If Cassandra 3.1 (DSE 5.x) and above :-
Now regarding the deletes, "avoid manual and use TWCS": Here is how
Let's say every X minutes your job process the data. Lets say X = 5min, (hopefully less than 24hours). Set the compaction to TWCS: Time Window Compaction Strategy and lets assume with TTL of 24hours.
WITH compaction= {
'compaction_window_unit': 'HOURS',
'compaction_window_size': '1',
};
Now there are 24buckets created in a day, each with one hour of data. These 24 buckets simply relates to 24 sstables (after compaction) in your Cassandra data directory. Now during the 25hour, the entire 1st bucket/sstable would automatically get dropped by TTL. Hence instead of coding for deletes, let Cassandra take care of the cleanup. The beauty of TWCS is to TTL the entire data within that sstable.
Now the READs from your application always goes to the recent bucket, 24th sstable in this case always. So the reads would never have to scan through the tombstones (caused by TTL).
If Cassandra 2.x or DSE 4.X, if TWCS isn't available yet :-
A way out till you upgrade to Cassandra 3.1 or above is to use artificial buckets. Say you introduce a time bucket variable as part of the partition key and keep the bucket value to be date and hour. This way each partition is different and you could adjust the bucket size to match the job processing interval.
So when you delete, only the processed partition gets deleted and will not come in the way while reading unprocessed ones. So scanning of tombstones could be avoided.
Its an additional effort on application side to start writing to the correct partition based on the current date/time bucket.
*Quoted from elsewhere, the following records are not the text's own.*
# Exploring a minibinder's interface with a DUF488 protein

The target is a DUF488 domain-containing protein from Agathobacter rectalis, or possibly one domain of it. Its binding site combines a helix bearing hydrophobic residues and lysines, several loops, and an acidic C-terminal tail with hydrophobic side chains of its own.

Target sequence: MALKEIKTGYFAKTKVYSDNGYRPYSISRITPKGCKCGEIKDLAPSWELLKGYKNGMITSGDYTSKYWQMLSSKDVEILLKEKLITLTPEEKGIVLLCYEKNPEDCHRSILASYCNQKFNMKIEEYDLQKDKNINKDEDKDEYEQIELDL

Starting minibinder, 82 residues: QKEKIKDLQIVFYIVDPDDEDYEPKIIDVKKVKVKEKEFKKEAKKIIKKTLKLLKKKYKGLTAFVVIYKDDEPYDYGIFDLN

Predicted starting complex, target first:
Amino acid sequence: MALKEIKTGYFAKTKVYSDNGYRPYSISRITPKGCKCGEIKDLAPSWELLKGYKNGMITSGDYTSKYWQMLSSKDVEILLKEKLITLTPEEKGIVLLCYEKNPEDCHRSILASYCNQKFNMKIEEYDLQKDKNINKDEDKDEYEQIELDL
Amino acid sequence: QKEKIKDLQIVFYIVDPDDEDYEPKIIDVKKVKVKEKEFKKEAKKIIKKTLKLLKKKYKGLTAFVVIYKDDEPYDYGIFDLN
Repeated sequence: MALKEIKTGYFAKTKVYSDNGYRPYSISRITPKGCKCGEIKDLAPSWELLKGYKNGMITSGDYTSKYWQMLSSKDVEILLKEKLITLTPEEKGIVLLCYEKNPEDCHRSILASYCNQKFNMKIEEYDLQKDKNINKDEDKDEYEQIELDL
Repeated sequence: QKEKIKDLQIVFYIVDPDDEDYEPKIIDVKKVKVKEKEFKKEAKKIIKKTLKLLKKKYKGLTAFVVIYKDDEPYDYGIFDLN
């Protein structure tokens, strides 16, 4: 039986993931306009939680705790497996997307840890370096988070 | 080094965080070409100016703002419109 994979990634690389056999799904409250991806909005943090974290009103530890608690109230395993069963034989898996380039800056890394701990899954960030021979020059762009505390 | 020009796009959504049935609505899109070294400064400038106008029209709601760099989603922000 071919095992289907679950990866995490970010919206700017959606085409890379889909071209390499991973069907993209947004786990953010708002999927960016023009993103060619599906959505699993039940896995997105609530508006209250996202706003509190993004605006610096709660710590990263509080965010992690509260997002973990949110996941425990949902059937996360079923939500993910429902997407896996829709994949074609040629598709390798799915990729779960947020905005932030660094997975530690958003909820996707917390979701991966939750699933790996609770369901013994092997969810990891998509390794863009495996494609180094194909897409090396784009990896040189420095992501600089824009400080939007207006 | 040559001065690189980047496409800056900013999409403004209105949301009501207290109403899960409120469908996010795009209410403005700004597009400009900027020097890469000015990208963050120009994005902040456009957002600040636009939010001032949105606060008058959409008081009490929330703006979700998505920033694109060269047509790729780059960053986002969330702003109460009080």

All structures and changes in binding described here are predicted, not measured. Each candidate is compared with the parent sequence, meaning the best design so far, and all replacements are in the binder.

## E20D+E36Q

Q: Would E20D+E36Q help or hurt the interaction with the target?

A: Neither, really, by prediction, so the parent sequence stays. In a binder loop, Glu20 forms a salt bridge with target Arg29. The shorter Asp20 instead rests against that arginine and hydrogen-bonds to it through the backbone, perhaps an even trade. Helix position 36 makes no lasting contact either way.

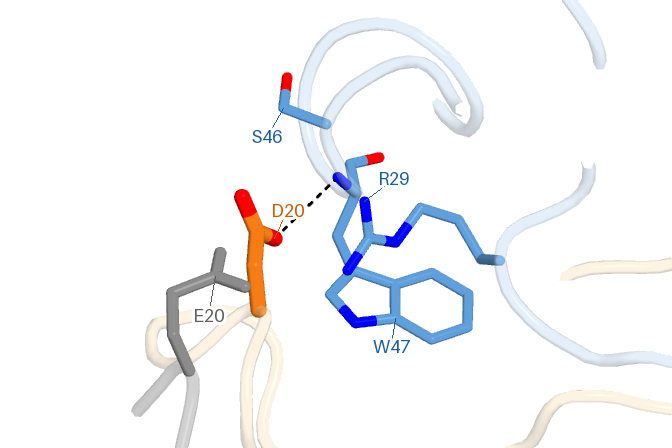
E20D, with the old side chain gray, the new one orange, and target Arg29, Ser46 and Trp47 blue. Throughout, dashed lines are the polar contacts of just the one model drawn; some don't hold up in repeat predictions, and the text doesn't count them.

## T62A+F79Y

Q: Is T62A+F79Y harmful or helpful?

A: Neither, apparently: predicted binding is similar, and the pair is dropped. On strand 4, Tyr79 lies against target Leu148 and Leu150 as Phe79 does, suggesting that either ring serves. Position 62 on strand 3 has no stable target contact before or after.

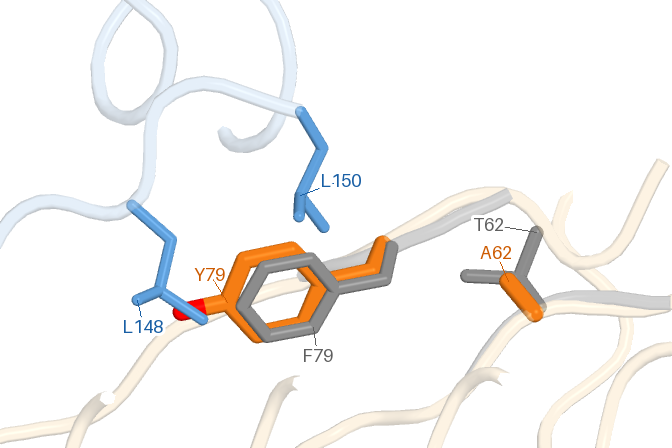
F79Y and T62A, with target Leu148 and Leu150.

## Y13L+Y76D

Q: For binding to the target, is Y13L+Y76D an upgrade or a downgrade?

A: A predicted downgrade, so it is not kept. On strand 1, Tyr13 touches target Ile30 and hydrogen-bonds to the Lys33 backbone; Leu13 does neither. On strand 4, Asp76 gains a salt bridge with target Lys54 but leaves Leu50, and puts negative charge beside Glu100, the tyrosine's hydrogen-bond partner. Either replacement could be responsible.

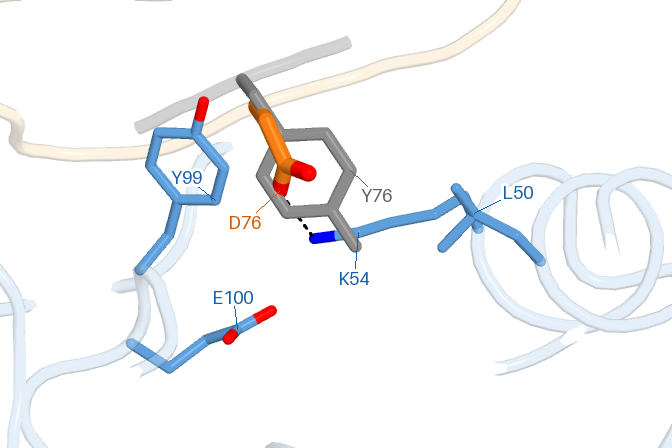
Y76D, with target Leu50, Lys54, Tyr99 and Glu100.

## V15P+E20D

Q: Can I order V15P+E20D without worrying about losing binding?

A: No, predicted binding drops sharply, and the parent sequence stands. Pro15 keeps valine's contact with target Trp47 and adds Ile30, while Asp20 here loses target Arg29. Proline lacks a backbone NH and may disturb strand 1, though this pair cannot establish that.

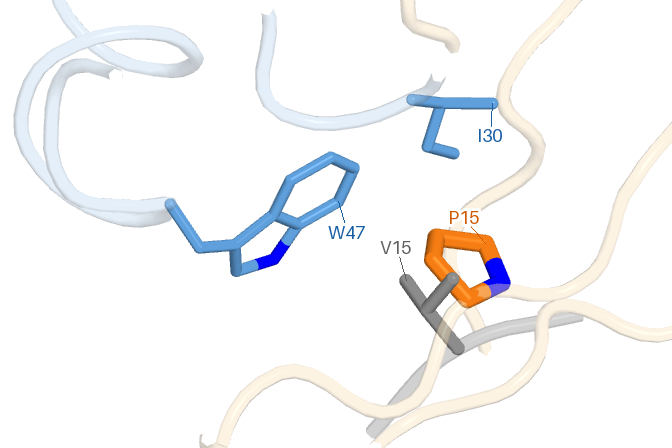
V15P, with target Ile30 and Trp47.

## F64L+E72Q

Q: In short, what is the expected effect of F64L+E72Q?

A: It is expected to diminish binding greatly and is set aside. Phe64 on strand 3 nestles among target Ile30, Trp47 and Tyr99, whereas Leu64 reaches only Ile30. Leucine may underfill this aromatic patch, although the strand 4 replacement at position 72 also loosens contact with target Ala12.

But its worth it in production scenario to avoid Tombstone scan.
You can use TWCS to easily manage expired data, and perform filtering by some timestamp column on query time, to ensure that your query always getting the last results.
How do you "taking care" about oldest entries expiry? Cassandra will not show records with expired ttl, but they will persist in sstables until next compaction for this sstable. If you are deleting the rows by yourself, you can't make sure that your query will always read latest records, since Cassandra is eventually consistent, and theoretically there's can be some moments, when you will read stale data (or many such moments, based on your consistency settings).
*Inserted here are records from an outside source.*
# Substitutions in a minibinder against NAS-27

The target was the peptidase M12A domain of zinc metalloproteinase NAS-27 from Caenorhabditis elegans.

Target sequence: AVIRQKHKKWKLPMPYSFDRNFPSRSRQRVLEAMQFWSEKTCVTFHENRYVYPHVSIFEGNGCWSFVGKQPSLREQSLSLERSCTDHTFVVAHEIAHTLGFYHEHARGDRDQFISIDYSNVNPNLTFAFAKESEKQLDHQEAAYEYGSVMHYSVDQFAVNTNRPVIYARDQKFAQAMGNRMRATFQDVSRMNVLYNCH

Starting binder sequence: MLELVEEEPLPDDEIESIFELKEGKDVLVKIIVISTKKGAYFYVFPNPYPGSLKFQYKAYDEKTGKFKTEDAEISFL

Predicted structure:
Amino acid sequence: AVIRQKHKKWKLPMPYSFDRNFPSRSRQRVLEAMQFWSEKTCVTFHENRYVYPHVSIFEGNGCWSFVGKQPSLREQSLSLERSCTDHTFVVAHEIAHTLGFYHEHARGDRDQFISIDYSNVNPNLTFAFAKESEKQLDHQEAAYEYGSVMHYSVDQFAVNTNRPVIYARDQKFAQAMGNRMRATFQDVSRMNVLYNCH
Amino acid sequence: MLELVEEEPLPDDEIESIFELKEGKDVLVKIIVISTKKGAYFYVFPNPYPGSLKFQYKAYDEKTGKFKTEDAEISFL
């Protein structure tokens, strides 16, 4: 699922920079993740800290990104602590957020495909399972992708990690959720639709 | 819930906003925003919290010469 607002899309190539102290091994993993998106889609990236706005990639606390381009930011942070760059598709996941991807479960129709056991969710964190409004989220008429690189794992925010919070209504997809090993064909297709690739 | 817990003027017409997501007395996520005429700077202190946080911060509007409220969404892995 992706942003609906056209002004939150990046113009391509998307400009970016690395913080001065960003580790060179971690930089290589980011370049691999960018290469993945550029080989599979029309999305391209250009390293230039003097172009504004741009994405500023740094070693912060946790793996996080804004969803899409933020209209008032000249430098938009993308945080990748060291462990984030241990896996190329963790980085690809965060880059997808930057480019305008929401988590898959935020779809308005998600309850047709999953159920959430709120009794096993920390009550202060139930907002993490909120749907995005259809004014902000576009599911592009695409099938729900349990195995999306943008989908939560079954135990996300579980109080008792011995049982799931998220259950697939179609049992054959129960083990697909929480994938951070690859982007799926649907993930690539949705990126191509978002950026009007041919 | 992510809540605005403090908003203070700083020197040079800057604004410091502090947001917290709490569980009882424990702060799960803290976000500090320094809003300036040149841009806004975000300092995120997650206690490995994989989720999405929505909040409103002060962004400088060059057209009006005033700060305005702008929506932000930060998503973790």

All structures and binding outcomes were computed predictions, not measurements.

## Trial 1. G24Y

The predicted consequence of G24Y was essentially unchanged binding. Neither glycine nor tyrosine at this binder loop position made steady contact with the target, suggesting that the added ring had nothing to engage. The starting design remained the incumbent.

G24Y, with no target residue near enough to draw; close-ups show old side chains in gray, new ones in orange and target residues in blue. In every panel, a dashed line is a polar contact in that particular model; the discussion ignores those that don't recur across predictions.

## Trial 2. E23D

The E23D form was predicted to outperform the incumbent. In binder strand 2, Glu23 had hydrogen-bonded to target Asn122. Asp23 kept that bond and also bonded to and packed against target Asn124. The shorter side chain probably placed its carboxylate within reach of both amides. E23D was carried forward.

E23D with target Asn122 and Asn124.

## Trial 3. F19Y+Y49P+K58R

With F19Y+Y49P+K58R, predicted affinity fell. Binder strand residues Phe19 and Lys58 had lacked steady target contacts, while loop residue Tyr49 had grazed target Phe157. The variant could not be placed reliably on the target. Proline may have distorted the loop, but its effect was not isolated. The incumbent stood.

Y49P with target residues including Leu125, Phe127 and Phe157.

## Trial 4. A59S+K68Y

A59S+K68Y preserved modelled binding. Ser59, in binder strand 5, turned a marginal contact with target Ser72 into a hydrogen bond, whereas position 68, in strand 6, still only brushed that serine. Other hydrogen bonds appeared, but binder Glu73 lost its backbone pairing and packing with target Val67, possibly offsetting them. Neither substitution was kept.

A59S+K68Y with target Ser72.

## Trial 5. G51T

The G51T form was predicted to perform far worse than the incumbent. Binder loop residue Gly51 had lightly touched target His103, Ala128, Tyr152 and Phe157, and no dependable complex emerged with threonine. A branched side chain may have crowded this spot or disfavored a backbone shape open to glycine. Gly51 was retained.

I am using awesome Cassandra DB (3.7.0) and I have questions about tombstone.
I have table called raw_data. This table has default TTL as 1 hour. This table gets new data every second. Then another processor reads one row and remove the row.
It seems like this raw_data table becomes slow at reading and writing after several days of running.
Is this because of deleted rows are staying as tombstone? This table already has TTL as 1 hour. Should I set gc_grace_period to something less than 10 days (default value) to remove tombstones quickly? (By the way, I am single-node DB)
Thank you in advance.
Deleting your data is the way to have tombstone problems. TTL is the other way.
It is pretty normal for a Cassandra cluster to become slower and slower after each delete, and your cluster will eventually refuse to read data from this table.
Setting gc_grace_period to less than the default 10 days is only one part of the equation. The other part is the compaction strategy you use. Indeed, in order to remove tombstones a compaction is needed.
I'd change my mind about my single-node cluster and I'd go with the minimum standard 3 nodes with RF=3. Then I'd design my project around something that doesn't explicitly delete data. If you absolutely need to delete data, make sure that C* runs compaction periodically and removes tombstones (or force C* to run compactions), and make sure to have plenty of IOPS, because compaction is very IO intensive.
In short Tombstones are used to Cassandra to mark the data is deleted, and replicate the same to other nodes so the deleted data doesn't re-appear. These tombstone will be stored in Cassandra till the gc_grace_period. Creating more tobestones might slow down your table. As you are using a single node Cassandra you don't have to replicate anything in other nodes, hence you can update your gc grace seconds to 1 day, which will not affect. In future if you are planning to add new nodes and data centers change this gc grace seconds.